Segment Start: TASK MATERIAL

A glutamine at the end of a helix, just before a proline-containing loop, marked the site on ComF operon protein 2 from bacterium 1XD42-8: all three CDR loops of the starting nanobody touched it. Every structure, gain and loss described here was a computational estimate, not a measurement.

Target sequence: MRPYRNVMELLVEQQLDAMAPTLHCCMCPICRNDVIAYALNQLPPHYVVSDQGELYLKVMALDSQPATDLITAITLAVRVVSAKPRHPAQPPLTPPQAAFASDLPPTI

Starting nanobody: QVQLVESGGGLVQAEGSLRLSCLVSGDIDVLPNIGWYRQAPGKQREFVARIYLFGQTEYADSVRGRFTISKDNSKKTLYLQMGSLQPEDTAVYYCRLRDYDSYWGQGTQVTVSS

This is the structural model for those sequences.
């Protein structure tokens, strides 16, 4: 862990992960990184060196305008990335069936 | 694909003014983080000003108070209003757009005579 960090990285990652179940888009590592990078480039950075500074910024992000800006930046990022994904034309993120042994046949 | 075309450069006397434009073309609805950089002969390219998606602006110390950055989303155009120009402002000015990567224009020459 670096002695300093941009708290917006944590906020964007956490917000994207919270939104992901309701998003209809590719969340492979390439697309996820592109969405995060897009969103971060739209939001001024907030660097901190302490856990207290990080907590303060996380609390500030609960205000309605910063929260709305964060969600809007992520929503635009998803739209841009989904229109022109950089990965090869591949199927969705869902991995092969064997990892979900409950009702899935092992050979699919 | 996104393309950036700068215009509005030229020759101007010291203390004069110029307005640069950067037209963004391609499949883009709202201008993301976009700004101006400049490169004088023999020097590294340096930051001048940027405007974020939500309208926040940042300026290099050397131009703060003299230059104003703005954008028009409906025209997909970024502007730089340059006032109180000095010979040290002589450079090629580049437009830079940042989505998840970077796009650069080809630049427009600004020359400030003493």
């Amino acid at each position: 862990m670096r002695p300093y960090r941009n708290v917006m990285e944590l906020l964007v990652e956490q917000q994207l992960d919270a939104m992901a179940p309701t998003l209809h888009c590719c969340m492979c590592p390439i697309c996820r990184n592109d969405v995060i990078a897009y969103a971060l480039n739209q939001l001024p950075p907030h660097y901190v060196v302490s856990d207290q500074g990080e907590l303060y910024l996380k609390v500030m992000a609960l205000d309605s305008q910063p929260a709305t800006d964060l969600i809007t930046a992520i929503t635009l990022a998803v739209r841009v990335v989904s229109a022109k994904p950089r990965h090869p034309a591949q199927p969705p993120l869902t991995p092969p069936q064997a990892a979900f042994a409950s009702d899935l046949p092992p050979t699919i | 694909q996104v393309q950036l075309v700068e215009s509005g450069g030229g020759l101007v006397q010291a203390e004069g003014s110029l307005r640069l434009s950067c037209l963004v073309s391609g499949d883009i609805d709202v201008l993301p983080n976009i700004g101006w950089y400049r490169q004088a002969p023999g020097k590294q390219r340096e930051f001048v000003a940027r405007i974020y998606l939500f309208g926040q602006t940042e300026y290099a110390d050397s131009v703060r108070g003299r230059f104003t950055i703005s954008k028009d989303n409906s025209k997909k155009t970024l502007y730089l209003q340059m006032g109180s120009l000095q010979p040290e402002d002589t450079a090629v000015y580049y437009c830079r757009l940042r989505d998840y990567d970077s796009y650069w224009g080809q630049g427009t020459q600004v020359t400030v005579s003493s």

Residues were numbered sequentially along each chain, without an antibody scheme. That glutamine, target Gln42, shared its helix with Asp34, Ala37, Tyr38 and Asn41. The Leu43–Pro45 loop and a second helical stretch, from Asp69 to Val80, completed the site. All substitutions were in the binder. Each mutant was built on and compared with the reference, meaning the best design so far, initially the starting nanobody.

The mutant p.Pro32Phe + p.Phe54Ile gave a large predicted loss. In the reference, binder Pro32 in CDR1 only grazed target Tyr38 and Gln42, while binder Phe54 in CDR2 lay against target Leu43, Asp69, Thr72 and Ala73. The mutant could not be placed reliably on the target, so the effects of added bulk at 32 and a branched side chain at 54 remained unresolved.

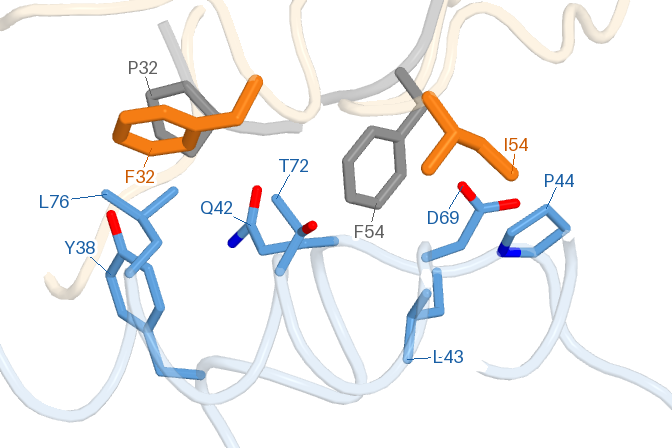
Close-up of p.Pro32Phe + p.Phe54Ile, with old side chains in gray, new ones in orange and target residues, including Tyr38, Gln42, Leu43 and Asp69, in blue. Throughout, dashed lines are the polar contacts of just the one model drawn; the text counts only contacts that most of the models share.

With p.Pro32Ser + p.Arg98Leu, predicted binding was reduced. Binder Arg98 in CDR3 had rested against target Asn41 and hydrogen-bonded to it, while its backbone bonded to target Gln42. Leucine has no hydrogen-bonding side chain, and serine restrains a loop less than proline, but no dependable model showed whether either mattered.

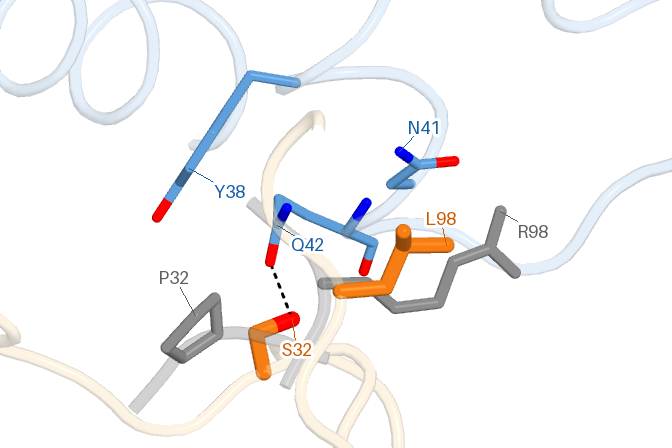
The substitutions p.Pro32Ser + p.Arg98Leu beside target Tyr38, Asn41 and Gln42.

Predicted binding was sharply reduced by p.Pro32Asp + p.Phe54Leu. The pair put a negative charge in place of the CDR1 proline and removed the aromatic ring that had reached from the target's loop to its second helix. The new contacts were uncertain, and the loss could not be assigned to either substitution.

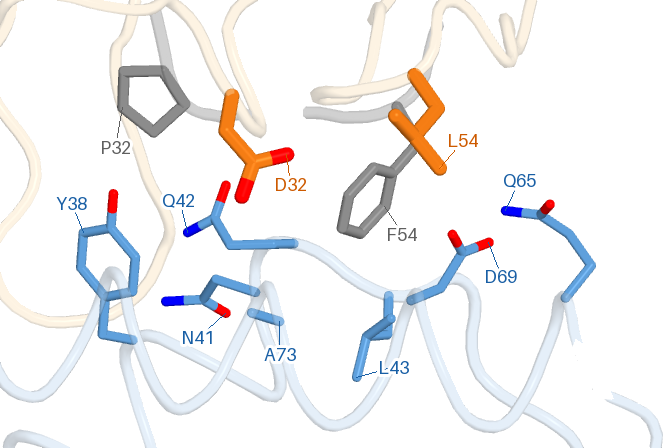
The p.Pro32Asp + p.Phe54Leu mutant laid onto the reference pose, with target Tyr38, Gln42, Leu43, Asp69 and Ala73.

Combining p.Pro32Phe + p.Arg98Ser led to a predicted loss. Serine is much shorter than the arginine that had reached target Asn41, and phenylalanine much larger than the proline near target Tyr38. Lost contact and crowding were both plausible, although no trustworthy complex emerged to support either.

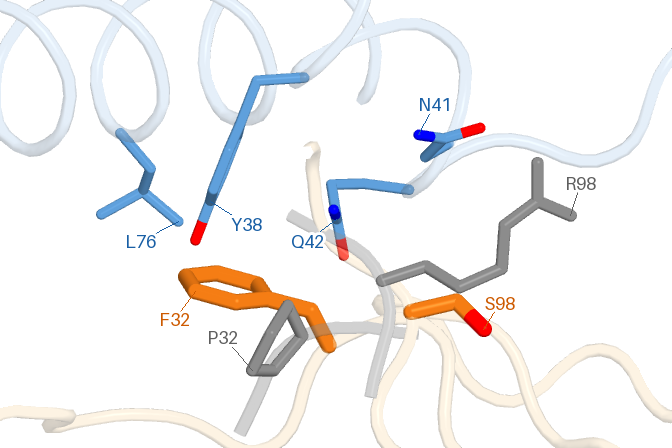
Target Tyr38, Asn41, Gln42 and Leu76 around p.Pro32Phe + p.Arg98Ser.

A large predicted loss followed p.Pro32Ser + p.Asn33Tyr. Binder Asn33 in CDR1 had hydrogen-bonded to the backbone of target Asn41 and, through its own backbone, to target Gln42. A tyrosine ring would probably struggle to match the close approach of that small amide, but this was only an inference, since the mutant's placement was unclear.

Segment End: TASK MATERIAL

Reprint exactly the lines above that start at the one with "This is the" and end at the one with "structure tokens, strides", keeping both and adding none.

SOLUTION TO THIS EXERCISE |
This is the structural model for those sequences.
């Protein structure tokens, strides 16, 4: 862990992960990184060196305008990335069936 | 694909003014983080000003108070209003757009005579 960090990285990652179940888009590592990078480039950075500074910024992000800006930046990022994904034309993120042994046949 | 075309450069006397434009073309609805950089002969390219998606602006110390950055989303155009120009402002000015990567224009020459 670096002695300093941009708290917006944590906020964007956490917000994207919270939104992901309701998003209809590719969340492979390439697309996820592109969405995060897009969103971060739209939001001024907030660097901190302490856990207290990080907590303060996380609390500030609960205000309605910063929260709305964060969600809007992520929503635009998803739209841009989904229109022109950089990965090869591949199927969705869902991995092969064997990892979900409950009702899935092992050979699919 | 996104393309950036700068215009509005030229020759101007010291203390004069110029307005640069950067037209963004391609499949883009709202201008993301976009700004101006400049490169004088023999020097590294340096930051001048940027405007974020939500309208926040940042300026290099050397131009703060003299230059104003703005954008028009409906025209997909970024502007730089340059006032109180000095010979040290002589450079090629580049437009830079940042989505998840970077796009650069080809630049427009600004020359400030003493």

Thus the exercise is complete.